=== Exercise description ===
Of the lines below, copy those that hold the word "packing".

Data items
◇ ◇ ◇ ◇ ◇

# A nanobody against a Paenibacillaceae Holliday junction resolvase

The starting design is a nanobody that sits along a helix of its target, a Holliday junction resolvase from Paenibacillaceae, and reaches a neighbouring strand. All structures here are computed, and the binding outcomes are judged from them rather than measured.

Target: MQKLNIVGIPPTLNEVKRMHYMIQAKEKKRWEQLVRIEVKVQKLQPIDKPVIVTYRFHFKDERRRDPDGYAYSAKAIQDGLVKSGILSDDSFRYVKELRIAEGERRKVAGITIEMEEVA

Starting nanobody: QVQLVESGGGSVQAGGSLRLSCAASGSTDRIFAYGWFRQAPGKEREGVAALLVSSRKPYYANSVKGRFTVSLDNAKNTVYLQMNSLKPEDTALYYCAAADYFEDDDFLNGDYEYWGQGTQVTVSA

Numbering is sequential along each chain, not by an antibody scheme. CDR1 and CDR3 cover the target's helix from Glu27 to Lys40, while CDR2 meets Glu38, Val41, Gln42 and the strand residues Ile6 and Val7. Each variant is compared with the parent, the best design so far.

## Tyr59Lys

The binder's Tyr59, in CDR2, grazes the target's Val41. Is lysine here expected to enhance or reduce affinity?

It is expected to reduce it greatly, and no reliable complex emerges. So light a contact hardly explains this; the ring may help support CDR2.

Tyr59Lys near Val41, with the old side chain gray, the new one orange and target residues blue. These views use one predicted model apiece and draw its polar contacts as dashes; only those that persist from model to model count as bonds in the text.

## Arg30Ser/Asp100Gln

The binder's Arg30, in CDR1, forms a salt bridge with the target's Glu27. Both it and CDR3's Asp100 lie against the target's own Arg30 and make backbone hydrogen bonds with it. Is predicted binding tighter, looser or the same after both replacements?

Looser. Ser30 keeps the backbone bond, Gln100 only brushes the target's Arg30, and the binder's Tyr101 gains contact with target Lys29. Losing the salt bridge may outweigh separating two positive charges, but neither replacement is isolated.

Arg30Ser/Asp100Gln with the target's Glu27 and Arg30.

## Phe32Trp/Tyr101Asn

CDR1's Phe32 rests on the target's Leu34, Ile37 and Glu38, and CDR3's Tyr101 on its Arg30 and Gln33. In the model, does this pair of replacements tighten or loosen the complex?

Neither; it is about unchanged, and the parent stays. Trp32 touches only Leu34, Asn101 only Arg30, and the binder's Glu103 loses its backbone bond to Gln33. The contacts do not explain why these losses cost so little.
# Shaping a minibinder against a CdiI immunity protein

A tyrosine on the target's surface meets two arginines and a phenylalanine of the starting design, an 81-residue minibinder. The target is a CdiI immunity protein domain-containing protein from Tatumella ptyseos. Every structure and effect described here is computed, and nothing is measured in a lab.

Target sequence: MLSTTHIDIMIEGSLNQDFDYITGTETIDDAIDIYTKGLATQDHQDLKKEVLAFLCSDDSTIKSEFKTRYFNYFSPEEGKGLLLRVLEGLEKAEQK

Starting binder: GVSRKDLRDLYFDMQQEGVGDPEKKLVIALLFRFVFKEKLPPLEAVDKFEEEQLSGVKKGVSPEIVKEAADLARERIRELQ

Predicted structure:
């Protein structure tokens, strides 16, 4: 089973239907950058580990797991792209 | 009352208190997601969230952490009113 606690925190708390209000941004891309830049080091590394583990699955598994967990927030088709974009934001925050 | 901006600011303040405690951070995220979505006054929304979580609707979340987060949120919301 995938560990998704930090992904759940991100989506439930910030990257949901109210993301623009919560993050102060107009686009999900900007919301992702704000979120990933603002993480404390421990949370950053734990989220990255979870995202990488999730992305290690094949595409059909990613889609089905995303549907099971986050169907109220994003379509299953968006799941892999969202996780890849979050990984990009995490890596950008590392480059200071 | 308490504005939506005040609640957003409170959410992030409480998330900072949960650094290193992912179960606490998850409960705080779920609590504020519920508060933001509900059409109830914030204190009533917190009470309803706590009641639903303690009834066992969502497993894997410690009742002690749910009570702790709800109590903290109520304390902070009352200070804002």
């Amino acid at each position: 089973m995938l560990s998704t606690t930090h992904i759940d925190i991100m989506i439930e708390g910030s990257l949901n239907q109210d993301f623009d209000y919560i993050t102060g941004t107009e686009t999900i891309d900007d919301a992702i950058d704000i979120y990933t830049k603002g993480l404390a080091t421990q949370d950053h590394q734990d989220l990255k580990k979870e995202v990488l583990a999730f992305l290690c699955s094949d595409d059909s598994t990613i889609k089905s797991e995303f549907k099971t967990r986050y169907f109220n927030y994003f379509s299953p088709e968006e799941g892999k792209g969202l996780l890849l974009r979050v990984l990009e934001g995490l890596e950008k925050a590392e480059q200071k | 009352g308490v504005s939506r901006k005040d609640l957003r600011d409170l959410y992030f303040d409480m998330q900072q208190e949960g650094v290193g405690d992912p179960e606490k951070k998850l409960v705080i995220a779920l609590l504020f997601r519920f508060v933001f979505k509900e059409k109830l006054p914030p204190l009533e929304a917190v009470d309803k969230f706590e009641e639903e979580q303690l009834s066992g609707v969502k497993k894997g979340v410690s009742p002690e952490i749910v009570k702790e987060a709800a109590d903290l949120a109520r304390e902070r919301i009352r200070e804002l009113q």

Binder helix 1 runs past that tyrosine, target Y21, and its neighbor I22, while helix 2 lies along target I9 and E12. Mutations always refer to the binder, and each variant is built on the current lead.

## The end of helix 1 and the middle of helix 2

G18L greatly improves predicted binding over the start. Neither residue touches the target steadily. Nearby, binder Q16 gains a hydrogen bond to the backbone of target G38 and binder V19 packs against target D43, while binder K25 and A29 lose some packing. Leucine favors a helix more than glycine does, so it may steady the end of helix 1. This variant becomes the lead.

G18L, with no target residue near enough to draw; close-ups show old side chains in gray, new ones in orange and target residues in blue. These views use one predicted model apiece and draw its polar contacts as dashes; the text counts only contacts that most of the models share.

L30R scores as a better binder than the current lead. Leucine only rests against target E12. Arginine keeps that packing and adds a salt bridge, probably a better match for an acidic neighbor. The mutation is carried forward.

◇ ◇ ◇ ◇ ◇

=== Solution below ===
G18L greatly improves predicted binding over the start. Neither residue touches the target steadily. Nearby, binder Q16 gains a hydrogen bond to the backbone of target G38 and binder V19 packs against target D43, while binder K25 and A29 lose some packing. Leucine favors a helix more than glycine does, so it may steady the end of helix 1. This variant becomes the lead.
L30R scores as a better binder than the current lead. Leucine only rests against target E12. Arginine keeps that packing and adds a salt bridge, probably a better match for an acidic neighbor. The mutation is carried forward.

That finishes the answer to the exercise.